Your assignment
Whenever the string "outcome" turns up in a line below, that line should be copied.

Records from a dataset:
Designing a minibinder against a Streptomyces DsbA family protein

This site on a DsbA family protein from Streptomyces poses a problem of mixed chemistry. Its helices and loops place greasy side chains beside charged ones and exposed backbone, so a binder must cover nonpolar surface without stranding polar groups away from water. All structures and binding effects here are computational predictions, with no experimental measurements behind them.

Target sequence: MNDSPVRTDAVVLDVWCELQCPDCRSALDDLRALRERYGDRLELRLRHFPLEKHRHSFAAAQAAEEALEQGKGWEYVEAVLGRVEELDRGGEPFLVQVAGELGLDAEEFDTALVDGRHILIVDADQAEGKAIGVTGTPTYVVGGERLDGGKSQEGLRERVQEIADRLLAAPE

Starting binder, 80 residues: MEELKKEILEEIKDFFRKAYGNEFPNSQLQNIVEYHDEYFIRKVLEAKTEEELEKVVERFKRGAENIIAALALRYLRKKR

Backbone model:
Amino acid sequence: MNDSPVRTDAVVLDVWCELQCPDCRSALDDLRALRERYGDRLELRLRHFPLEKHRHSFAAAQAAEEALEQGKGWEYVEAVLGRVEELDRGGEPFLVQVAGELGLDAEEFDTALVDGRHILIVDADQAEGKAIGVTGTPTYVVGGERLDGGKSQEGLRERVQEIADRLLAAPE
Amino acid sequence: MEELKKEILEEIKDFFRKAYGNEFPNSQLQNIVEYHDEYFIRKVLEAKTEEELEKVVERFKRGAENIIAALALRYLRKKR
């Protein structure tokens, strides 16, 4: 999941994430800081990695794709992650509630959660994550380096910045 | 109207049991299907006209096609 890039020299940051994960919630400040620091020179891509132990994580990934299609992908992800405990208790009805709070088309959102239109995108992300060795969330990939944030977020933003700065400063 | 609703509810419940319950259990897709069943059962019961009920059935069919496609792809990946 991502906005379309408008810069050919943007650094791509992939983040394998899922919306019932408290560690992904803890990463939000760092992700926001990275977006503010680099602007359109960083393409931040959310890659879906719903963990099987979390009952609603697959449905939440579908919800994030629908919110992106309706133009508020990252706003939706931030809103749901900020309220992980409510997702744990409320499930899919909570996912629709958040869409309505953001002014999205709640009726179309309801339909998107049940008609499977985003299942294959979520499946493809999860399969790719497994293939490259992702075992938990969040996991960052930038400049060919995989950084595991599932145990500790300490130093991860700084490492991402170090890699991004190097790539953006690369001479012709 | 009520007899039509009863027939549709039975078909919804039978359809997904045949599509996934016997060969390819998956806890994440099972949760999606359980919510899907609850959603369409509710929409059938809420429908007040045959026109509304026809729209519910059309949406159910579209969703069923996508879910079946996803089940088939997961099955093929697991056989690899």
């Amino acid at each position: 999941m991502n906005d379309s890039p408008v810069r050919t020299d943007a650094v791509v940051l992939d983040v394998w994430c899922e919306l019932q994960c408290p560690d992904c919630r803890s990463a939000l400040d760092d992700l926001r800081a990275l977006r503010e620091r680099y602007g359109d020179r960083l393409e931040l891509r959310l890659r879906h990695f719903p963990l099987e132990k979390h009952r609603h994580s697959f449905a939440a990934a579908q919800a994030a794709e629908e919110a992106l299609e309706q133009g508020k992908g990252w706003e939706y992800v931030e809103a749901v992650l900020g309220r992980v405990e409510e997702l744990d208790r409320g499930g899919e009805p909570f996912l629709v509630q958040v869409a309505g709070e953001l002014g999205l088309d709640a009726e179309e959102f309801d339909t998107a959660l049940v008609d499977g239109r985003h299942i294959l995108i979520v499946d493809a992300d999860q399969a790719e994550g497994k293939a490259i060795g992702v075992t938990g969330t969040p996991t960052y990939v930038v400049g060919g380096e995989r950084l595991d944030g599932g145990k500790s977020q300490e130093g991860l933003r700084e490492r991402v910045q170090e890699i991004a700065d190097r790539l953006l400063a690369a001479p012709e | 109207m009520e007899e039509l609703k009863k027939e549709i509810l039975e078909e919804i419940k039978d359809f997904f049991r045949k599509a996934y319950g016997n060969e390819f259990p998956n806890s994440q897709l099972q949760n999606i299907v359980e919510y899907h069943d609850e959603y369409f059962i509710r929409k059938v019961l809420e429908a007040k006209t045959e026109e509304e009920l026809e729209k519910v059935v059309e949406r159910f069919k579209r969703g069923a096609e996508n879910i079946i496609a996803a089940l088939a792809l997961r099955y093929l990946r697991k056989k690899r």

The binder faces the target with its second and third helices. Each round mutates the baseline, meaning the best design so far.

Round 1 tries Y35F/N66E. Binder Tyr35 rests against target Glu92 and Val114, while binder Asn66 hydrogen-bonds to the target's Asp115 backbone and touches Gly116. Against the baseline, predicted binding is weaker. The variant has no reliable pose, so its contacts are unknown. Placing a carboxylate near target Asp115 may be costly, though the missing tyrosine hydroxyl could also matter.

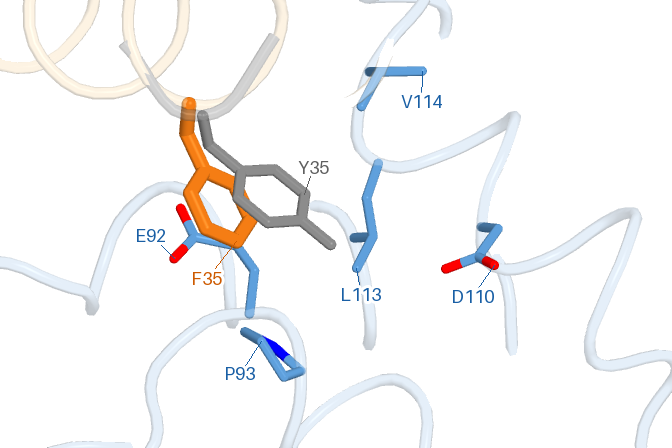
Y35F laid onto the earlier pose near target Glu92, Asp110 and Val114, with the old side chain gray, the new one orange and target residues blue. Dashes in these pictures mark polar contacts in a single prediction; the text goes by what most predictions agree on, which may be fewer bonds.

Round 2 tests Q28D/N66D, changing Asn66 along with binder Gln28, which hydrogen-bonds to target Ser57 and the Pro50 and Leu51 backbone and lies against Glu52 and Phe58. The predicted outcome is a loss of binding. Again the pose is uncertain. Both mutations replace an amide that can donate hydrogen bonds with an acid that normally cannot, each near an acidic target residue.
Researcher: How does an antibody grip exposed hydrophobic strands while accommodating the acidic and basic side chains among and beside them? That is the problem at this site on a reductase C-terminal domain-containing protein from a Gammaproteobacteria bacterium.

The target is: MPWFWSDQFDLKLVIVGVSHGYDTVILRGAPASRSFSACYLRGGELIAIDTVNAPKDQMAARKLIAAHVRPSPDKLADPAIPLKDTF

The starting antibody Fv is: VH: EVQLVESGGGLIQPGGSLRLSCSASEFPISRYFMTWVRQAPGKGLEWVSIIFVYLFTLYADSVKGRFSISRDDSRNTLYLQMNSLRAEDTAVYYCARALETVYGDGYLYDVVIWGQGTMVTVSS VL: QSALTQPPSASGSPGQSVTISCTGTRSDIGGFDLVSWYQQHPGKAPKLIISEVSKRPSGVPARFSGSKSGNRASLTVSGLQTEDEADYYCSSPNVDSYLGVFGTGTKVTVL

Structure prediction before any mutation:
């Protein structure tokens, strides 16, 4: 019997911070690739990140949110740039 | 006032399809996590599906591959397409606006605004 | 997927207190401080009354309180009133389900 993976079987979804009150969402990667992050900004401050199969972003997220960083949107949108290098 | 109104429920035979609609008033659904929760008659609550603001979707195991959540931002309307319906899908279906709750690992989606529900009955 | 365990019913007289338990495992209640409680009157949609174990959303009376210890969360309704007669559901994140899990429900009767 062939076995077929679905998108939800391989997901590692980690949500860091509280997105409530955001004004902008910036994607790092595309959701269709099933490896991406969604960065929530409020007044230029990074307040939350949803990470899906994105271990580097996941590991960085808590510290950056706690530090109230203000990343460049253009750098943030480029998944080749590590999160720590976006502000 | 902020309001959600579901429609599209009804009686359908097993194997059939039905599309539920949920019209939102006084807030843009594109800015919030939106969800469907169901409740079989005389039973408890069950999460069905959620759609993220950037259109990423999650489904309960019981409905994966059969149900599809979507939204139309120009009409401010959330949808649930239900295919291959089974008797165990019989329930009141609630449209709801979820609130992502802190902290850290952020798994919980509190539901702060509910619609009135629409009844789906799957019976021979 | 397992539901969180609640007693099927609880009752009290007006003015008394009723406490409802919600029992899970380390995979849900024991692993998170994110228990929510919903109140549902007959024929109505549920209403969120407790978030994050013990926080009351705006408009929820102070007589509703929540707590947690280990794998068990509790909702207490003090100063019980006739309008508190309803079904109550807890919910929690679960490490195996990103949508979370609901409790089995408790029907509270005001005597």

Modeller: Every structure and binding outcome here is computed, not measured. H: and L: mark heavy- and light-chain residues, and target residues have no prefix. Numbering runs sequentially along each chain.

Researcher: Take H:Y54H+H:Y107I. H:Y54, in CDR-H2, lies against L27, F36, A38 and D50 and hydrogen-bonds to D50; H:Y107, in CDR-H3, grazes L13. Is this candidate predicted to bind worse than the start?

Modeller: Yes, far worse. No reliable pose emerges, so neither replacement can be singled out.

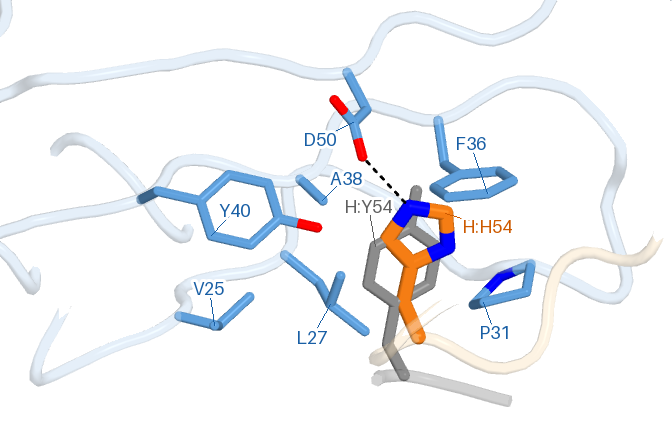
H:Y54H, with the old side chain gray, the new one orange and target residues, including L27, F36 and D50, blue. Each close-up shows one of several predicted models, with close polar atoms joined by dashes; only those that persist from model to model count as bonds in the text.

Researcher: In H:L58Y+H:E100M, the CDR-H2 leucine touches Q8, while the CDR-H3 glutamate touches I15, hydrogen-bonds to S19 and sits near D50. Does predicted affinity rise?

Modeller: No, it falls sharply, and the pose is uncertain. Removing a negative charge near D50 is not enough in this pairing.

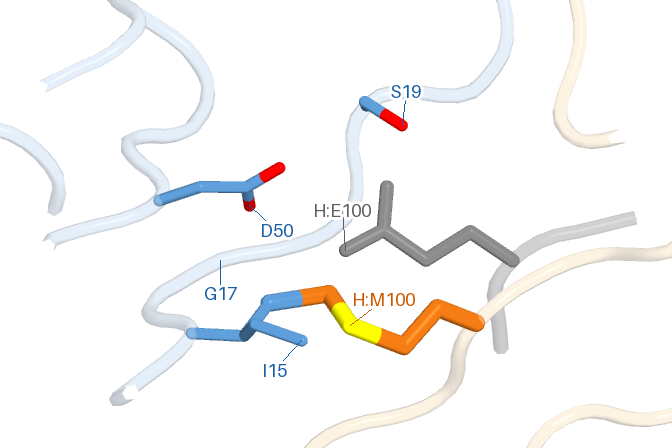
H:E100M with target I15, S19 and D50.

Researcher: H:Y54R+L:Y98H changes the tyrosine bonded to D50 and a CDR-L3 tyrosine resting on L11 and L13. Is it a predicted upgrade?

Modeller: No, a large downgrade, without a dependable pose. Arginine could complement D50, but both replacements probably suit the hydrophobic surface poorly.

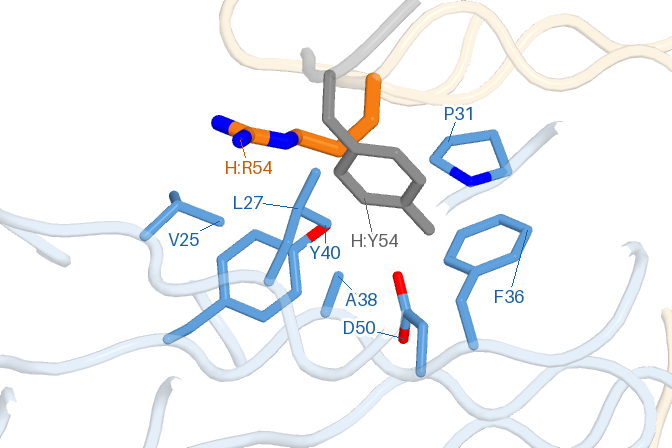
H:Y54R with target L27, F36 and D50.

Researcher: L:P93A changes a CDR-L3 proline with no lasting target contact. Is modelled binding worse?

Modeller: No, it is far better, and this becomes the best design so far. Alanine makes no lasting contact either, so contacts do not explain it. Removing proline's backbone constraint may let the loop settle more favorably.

Result for this exercise
Round 2 tests Q28D/N66D, changing Asn66 along with binder Gln28, which hydrogen-bonds to target Ser57 and the Pro50 and Leu51 backbone and lies against Glu52 and Phe58. The predicted outcome is a loss of binding. Again the pose is uncertain. Both mutations replace an amide that can donate hydrogen bonds with an acid that normally cannot, each near an acidic target residue.
Modeller: Every structure and binding outcome here is computed, not measured. H: and L: mark heavy- and light-chain residues, and target residues have no prefix. Numbering runs sequentially along each chain.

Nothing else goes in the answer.